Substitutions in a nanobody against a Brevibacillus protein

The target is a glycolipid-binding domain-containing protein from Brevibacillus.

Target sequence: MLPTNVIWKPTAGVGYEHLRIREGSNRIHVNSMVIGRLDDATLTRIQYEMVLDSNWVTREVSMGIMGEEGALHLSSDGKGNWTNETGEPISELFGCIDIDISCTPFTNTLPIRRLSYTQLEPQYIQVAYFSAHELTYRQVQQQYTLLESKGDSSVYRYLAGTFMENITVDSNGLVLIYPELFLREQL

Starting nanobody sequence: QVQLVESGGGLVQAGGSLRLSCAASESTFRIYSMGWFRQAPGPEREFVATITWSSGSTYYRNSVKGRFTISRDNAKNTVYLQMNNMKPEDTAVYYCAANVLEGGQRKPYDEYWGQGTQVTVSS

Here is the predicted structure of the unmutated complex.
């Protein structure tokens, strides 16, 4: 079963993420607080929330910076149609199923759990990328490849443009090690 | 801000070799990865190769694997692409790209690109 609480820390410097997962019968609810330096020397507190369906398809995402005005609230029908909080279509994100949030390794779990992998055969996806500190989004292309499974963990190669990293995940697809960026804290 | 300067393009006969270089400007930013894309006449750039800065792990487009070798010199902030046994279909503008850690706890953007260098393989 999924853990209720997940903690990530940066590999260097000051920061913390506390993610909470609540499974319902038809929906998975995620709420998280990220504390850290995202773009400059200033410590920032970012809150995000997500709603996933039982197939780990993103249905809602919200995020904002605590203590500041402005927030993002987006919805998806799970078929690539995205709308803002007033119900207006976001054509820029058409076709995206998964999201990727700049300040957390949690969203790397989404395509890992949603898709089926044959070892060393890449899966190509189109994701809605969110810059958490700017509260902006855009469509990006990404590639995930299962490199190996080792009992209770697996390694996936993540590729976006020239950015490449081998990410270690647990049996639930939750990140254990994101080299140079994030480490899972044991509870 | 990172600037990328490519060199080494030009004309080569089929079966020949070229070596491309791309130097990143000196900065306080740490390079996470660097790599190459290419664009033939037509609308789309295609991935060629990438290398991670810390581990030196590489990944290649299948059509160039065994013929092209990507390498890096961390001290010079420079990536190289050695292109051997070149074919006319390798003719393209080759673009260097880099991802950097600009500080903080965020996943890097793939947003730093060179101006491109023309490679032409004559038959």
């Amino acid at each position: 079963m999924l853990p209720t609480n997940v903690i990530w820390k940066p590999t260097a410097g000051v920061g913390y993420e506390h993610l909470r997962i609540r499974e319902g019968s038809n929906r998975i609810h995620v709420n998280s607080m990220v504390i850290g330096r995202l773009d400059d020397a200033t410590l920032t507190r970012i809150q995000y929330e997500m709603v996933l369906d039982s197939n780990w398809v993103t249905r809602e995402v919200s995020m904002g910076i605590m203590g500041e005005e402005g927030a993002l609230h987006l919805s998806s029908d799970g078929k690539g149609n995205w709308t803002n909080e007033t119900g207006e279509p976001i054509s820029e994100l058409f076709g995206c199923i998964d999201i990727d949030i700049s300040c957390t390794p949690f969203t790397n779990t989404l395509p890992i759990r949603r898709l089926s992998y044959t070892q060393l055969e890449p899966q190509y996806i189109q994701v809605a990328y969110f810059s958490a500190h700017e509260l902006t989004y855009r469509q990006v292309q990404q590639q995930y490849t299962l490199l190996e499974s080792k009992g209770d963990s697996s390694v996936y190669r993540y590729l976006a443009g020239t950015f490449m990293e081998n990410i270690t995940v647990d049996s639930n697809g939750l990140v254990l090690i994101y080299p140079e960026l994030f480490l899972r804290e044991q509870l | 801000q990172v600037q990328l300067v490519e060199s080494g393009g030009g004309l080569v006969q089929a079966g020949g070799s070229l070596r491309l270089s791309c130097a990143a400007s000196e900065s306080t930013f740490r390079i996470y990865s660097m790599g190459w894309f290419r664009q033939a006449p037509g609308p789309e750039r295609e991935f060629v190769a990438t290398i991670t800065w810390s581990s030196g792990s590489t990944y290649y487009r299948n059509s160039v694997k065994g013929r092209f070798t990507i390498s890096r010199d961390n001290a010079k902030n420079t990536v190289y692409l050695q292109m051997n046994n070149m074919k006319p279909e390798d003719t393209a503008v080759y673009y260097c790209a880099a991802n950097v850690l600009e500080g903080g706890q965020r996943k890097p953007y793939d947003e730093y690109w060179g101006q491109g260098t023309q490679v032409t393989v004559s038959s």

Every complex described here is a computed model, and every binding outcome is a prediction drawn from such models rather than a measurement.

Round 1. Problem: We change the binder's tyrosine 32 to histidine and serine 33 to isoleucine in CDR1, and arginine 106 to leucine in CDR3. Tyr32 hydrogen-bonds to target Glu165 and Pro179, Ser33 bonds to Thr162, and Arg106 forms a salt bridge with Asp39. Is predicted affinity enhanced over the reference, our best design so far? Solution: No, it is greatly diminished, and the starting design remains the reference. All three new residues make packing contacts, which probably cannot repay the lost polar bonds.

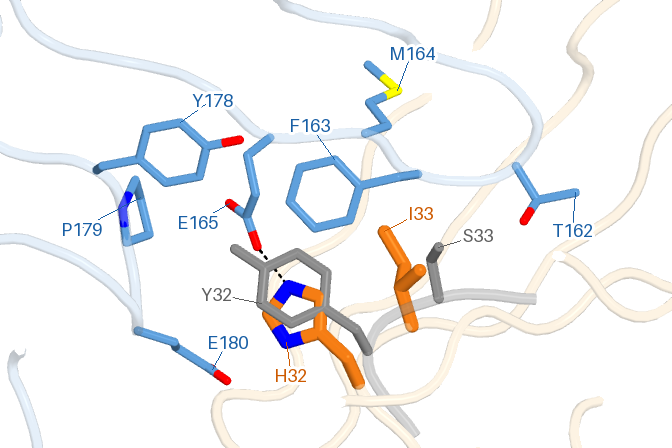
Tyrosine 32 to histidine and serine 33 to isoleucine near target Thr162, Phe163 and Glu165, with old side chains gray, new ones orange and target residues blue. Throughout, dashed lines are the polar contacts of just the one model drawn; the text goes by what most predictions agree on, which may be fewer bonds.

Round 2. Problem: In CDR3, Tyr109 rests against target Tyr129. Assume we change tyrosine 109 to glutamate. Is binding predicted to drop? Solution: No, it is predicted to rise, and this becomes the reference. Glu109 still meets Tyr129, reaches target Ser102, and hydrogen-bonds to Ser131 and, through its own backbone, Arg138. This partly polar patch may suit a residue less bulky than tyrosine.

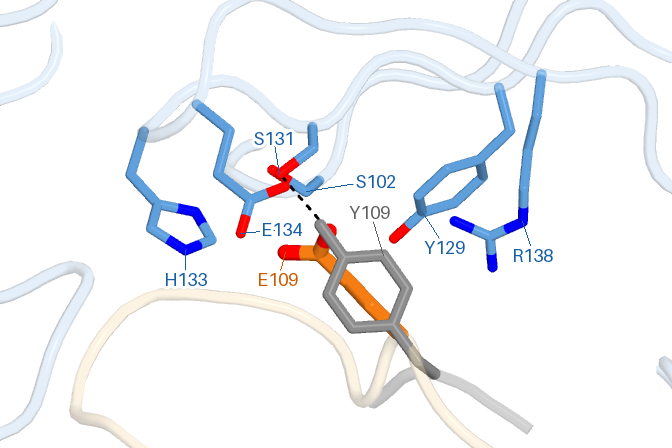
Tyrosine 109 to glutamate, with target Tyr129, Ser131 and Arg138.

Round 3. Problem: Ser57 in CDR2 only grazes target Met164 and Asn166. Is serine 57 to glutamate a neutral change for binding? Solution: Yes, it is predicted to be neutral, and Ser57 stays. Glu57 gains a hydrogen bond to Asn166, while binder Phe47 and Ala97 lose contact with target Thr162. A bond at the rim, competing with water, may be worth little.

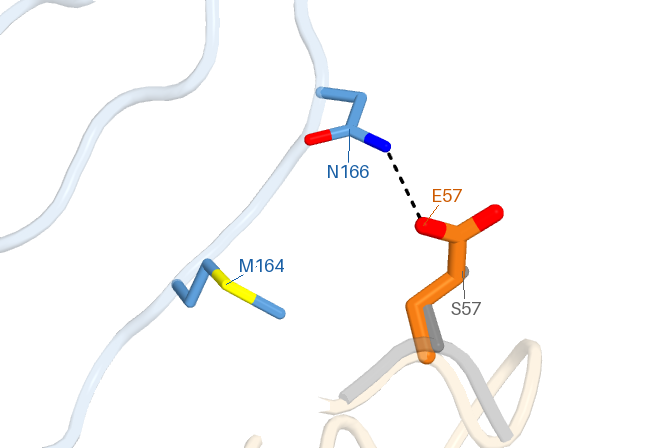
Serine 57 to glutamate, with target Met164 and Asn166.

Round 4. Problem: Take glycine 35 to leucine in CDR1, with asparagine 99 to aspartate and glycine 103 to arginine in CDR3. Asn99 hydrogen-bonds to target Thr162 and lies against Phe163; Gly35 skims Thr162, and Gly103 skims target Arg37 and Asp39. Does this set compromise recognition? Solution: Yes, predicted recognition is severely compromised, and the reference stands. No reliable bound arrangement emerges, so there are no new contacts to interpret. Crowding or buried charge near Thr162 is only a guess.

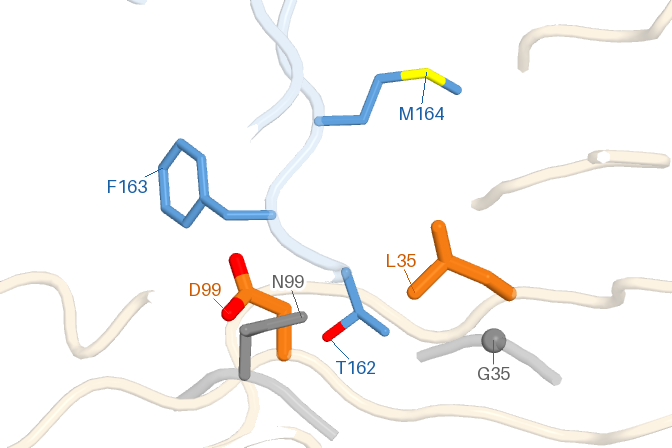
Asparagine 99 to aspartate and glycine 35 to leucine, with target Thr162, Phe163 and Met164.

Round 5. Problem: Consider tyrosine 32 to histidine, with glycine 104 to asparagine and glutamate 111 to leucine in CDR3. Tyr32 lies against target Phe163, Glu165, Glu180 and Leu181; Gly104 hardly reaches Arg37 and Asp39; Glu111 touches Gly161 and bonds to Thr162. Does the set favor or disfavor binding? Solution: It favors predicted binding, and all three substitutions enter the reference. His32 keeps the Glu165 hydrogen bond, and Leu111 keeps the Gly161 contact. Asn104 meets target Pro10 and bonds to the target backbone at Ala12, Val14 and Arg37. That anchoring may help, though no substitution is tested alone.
==
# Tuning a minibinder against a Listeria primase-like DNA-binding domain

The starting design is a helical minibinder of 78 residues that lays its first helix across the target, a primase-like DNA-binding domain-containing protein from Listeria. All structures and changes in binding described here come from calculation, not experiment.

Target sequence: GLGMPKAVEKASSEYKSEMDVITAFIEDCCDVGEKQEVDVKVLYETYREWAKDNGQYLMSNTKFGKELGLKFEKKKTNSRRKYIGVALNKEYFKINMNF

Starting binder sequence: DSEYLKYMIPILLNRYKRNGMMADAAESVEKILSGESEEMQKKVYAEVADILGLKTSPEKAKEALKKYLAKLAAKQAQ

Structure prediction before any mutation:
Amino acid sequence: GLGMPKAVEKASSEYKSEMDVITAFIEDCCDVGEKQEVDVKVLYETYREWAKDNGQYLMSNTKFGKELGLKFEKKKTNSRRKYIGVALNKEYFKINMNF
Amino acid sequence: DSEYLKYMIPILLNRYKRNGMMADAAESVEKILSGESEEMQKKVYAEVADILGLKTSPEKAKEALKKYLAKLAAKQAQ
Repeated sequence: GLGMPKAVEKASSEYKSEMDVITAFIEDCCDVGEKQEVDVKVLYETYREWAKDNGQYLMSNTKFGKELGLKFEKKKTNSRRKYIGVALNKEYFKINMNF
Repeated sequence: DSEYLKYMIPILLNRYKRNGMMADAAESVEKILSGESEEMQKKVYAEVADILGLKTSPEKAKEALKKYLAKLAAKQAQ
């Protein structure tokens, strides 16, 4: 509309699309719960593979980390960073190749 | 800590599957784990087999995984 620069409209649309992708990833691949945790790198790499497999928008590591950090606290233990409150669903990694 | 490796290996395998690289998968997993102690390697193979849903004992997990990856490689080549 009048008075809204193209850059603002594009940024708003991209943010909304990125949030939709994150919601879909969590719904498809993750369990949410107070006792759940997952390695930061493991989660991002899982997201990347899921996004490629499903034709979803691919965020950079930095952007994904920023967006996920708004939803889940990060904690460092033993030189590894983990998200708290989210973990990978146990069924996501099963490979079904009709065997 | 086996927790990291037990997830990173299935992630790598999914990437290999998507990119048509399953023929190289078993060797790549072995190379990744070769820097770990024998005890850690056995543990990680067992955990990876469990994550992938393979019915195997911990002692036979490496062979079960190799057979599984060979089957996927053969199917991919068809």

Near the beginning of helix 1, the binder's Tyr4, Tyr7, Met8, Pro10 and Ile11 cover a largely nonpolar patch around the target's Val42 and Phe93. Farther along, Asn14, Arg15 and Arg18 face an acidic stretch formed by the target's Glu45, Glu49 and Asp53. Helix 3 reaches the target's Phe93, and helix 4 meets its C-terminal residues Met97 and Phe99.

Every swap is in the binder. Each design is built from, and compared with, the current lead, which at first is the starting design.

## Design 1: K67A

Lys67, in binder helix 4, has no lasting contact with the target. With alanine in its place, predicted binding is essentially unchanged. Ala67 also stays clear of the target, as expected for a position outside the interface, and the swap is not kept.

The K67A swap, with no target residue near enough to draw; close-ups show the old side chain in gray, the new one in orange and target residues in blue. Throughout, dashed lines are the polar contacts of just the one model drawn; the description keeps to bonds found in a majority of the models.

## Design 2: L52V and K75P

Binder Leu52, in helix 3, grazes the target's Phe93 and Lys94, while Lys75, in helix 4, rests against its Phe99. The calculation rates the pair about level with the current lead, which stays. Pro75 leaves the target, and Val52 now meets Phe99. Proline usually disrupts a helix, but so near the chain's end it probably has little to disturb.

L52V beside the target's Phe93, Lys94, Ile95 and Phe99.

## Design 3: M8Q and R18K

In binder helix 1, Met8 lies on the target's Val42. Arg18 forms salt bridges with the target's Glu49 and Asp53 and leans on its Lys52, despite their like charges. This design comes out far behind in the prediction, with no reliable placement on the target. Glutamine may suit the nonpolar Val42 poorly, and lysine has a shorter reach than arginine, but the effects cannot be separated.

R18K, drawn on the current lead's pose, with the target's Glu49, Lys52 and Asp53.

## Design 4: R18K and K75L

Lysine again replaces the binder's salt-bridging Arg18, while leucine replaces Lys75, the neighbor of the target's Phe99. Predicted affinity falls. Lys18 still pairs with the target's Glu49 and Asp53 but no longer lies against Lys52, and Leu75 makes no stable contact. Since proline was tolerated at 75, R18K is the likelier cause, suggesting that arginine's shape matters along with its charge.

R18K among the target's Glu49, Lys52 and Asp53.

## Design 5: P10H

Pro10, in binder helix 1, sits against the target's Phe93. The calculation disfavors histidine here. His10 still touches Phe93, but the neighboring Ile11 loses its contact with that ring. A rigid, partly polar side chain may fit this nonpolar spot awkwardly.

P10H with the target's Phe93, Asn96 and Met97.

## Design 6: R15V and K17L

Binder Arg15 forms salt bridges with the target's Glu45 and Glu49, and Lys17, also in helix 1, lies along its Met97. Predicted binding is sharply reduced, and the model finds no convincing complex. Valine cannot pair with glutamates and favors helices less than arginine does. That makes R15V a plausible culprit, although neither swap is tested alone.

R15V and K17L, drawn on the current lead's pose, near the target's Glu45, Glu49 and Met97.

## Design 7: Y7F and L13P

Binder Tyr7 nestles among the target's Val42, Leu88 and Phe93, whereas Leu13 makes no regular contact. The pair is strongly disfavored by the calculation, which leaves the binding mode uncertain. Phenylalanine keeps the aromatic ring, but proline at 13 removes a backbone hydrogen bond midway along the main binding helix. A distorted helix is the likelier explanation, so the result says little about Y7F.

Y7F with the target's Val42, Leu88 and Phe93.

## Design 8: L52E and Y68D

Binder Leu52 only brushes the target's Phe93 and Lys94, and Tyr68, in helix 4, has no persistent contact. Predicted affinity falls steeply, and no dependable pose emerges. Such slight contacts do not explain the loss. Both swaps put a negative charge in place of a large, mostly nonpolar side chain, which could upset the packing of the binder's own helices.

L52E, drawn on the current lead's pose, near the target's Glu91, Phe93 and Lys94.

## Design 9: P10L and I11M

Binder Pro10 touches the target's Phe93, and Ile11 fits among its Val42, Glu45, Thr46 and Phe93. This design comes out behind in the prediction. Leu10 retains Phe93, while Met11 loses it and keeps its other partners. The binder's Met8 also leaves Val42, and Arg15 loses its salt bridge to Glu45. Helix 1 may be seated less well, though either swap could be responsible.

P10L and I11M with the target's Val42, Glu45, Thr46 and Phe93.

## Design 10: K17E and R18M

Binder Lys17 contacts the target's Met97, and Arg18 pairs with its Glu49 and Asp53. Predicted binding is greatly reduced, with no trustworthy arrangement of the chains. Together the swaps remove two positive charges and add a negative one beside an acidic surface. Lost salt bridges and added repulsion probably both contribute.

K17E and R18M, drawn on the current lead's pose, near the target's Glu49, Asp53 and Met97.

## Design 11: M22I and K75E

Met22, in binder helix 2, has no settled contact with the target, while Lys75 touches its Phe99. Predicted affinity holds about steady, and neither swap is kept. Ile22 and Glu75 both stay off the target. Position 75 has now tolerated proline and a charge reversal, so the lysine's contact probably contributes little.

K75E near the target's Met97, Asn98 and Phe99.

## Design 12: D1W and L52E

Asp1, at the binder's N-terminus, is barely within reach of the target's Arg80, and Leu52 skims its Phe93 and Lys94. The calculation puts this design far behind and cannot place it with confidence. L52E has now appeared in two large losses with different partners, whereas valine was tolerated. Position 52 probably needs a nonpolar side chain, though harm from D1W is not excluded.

> _WORK TO COMPLETE_
Your answer should be the exact lines above from the one with "Substitutions in a" through the one with "The target is", both included, and nothing besides.

> _RESPONSE FOR THIS EXERCISE_
Substitutions in a nanobody against a Brevibacillus protein

The target is a glycolipid-binding domain-containing protein from Brevibacillus.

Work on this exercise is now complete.